> _Required action_
The needed output is the run of lines below from the one containing "User: What of" through the one containing "Tyr52 to Thr and", copied exactly and free of pictures.

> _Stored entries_
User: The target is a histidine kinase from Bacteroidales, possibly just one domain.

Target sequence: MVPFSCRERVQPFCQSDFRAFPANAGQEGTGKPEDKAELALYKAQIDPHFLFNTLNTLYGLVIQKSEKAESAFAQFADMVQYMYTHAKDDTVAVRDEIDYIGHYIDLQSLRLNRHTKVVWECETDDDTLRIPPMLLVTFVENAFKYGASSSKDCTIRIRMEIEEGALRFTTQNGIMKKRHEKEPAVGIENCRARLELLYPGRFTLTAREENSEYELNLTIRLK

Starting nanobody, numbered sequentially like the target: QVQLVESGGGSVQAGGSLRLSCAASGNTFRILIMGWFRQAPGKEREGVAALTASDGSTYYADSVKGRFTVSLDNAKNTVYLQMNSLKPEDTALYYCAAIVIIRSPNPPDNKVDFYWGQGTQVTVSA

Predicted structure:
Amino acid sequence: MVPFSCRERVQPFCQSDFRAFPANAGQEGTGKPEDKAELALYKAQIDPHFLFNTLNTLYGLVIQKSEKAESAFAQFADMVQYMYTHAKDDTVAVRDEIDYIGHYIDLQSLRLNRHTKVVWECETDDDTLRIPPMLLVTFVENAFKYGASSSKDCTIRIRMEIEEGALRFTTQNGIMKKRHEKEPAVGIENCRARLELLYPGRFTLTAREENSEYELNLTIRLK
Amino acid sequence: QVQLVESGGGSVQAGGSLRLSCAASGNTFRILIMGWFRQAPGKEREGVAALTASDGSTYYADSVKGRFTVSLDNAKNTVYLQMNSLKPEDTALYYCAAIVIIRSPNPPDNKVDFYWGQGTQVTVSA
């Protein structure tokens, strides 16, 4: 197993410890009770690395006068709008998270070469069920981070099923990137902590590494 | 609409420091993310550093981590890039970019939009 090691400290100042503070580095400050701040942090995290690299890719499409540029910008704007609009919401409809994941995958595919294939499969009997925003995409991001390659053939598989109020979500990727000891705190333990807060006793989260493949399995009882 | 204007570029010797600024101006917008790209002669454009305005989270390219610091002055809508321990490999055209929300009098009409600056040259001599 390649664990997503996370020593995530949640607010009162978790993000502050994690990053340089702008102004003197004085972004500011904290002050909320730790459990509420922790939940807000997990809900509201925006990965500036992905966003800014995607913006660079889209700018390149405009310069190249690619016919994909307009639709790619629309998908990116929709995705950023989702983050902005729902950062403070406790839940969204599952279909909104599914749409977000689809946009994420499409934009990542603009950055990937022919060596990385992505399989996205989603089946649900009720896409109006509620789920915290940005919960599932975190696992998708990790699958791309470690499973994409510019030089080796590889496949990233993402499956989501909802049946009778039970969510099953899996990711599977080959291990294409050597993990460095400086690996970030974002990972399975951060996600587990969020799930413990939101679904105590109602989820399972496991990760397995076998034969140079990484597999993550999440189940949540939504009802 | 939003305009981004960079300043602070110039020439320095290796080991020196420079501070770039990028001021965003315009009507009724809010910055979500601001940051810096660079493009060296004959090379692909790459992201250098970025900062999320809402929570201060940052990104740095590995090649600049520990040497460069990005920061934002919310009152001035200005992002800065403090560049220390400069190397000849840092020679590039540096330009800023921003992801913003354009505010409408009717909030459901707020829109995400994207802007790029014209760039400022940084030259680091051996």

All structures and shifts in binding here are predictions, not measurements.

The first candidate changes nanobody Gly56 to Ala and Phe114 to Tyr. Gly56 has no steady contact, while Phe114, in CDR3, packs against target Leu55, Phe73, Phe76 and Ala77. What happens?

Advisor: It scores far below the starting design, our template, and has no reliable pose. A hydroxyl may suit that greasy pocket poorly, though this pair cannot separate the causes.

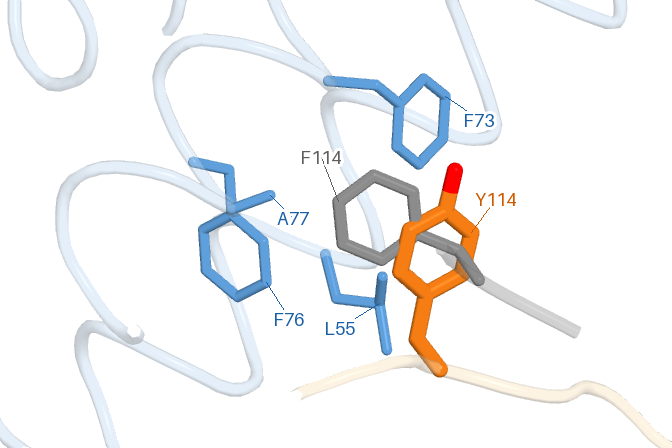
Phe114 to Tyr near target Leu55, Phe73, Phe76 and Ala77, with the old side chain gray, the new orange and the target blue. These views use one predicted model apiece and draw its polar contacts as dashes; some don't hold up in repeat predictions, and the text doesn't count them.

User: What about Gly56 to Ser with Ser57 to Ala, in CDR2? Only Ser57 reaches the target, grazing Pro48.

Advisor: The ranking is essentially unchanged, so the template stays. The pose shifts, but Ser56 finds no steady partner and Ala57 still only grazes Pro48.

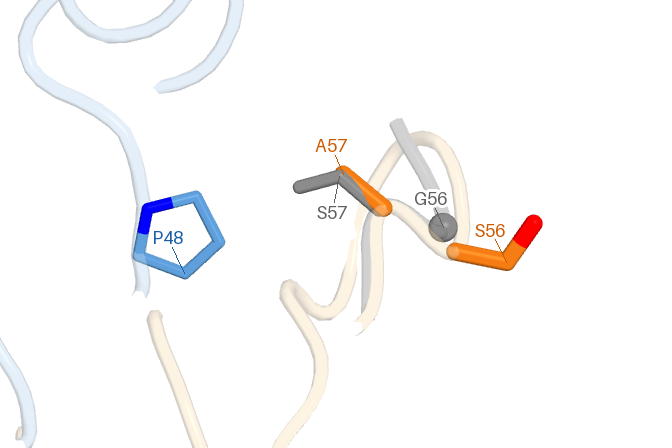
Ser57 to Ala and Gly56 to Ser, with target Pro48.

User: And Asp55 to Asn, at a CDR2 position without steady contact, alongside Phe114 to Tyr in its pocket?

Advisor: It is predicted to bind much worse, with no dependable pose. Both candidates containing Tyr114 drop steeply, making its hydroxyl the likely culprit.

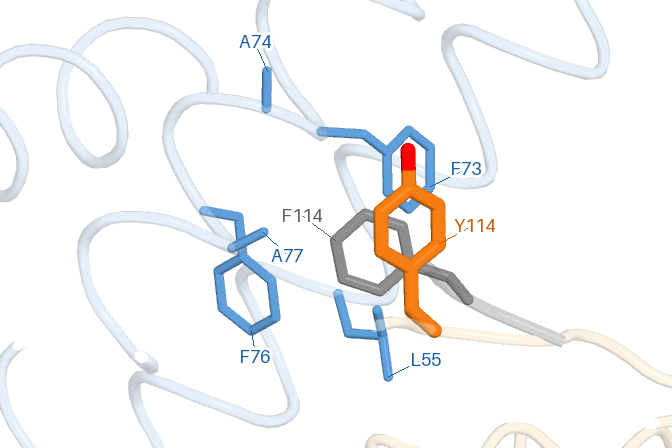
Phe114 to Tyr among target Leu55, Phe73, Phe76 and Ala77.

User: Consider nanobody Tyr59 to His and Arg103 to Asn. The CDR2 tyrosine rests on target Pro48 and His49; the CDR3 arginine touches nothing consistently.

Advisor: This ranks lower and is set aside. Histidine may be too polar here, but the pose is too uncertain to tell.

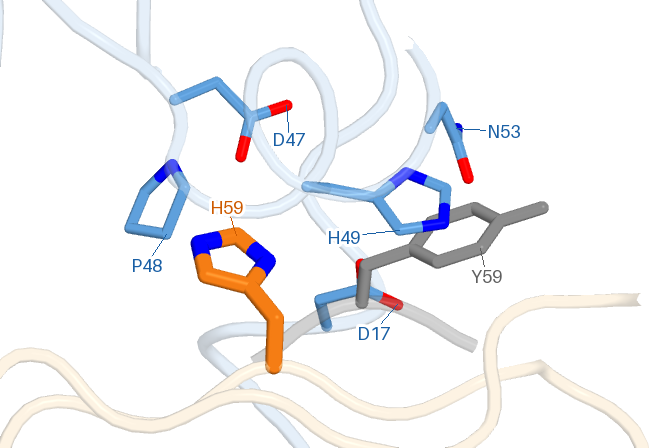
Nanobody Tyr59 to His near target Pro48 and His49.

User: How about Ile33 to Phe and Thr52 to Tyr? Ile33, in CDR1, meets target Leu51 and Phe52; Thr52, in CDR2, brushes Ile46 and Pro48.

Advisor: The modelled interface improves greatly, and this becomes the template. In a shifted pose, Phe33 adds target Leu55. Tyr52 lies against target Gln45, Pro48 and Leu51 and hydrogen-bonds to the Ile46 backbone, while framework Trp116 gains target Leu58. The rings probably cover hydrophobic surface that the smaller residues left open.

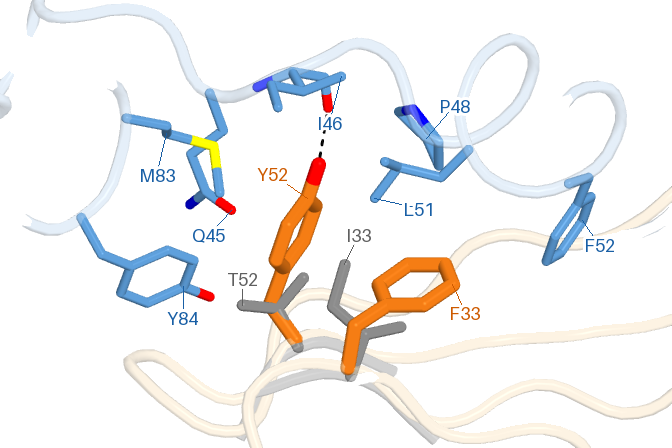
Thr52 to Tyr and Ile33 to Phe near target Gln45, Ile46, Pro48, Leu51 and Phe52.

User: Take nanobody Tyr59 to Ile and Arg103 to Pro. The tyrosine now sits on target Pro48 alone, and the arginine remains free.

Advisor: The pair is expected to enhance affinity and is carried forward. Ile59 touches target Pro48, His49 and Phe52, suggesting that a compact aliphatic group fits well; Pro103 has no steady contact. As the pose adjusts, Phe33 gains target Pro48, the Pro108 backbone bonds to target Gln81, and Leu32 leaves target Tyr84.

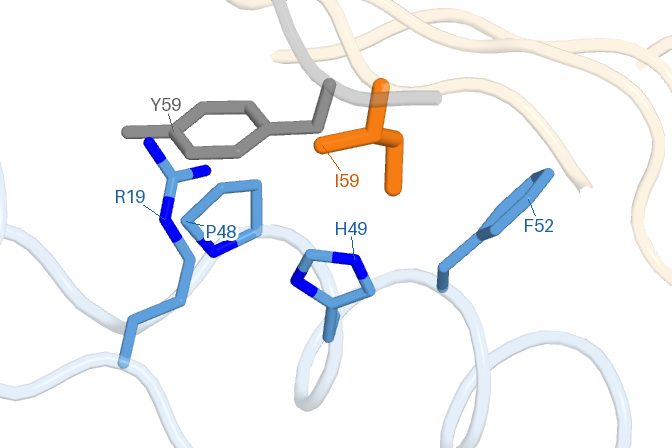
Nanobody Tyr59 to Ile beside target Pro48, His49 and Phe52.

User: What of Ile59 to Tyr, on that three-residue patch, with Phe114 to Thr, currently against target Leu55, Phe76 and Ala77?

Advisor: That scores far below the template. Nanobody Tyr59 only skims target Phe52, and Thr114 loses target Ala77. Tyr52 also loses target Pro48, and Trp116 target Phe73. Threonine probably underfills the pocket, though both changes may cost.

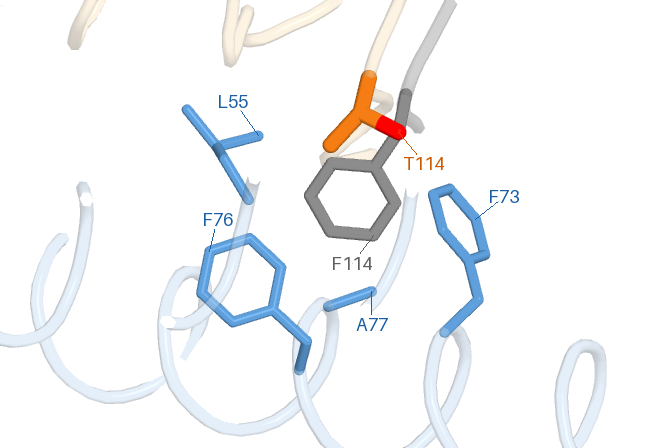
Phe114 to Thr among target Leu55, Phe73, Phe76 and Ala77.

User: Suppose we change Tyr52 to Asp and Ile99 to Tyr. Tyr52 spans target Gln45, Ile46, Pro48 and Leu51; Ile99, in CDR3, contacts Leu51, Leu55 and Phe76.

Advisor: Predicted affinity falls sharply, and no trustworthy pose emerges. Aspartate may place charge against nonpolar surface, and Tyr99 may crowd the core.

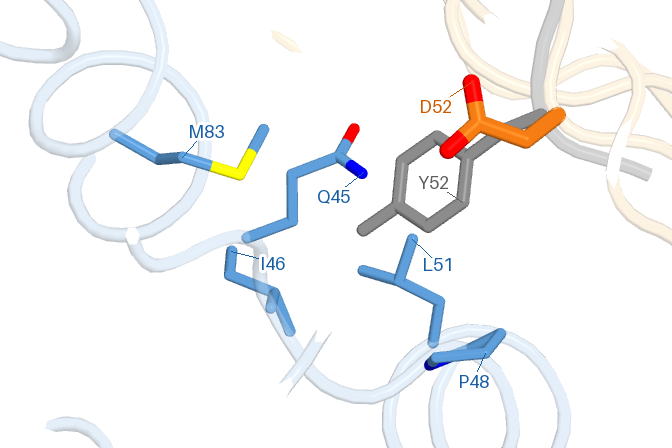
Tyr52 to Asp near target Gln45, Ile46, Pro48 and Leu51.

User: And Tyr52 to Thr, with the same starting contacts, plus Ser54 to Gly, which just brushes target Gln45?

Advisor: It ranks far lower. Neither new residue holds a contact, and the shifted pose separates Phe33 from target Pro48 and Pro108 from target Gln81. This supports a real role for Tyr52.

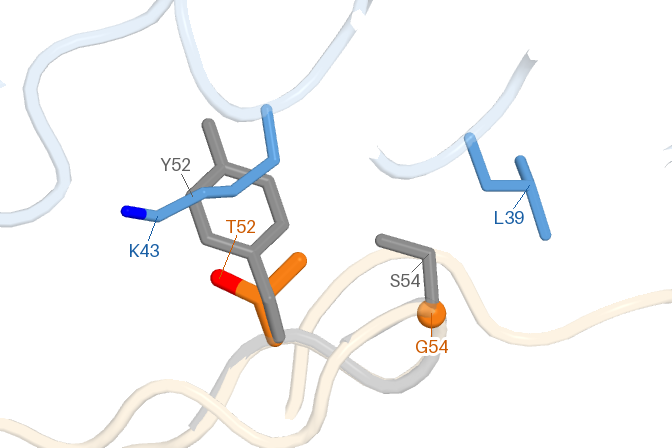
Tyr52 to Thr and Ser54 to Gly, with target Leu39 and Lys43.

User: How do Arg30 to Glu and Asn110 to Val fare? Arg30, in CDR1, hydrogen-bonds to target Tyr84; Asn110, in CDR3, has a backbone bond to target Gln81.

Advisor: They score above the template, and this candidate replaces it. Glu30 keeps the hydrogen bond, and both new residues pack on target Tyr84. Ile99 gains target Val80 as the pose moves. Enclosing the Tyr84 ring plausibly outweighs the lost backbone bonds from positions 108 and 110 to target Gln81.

> _Task output_
User: What of Ile59 to Tyr, on that three-residue patch, with Phe114 to Thr, currently against target Leu55, Phe76 and Ala77?

Advisor: That scores far below the template. Nanobody Tyr59 only skims target Phe52, and Thr114 loses target Ala77. Tyr52 also loses target Pro48, and Trp116 target Phe73. Threonine probably underfills the pocket, though both changes may cost.

Phe114 to Thr among target Leu55, Phe73, Phe76 and Ala77.

User: Suppose we change Tyr52 to Asp and Ile99 to Tyr. Tyr52 spans target Gln45, Ile46, Pro48 and Leu51; Ile99, in CDR3, contacts Leu51, Leu55 and Phe76.

Advisor: Predicted affinity falls sharply, and no trustworthy pose emerges. Aspartate may place charge against nonpolar surface, and Tyr99 may crowd the core.

Tyr52 to Asp near target Gln45, Ile46, Pro48 and Leu51.

User: And Tyr52 to Thr, with the same starting contacts, plus Ser54 to Gly, which just brushes target Gln45?

Advisor: It ranks far lower. Neither new residue holds a contact, and the shifted pose separates Phe33 from target Pro48 and Pro108 from target Gln81. This supports a real role for Tyr52.

Tyr52 to Thr and Ser54 to Gly, with target Leu39 and Lys43.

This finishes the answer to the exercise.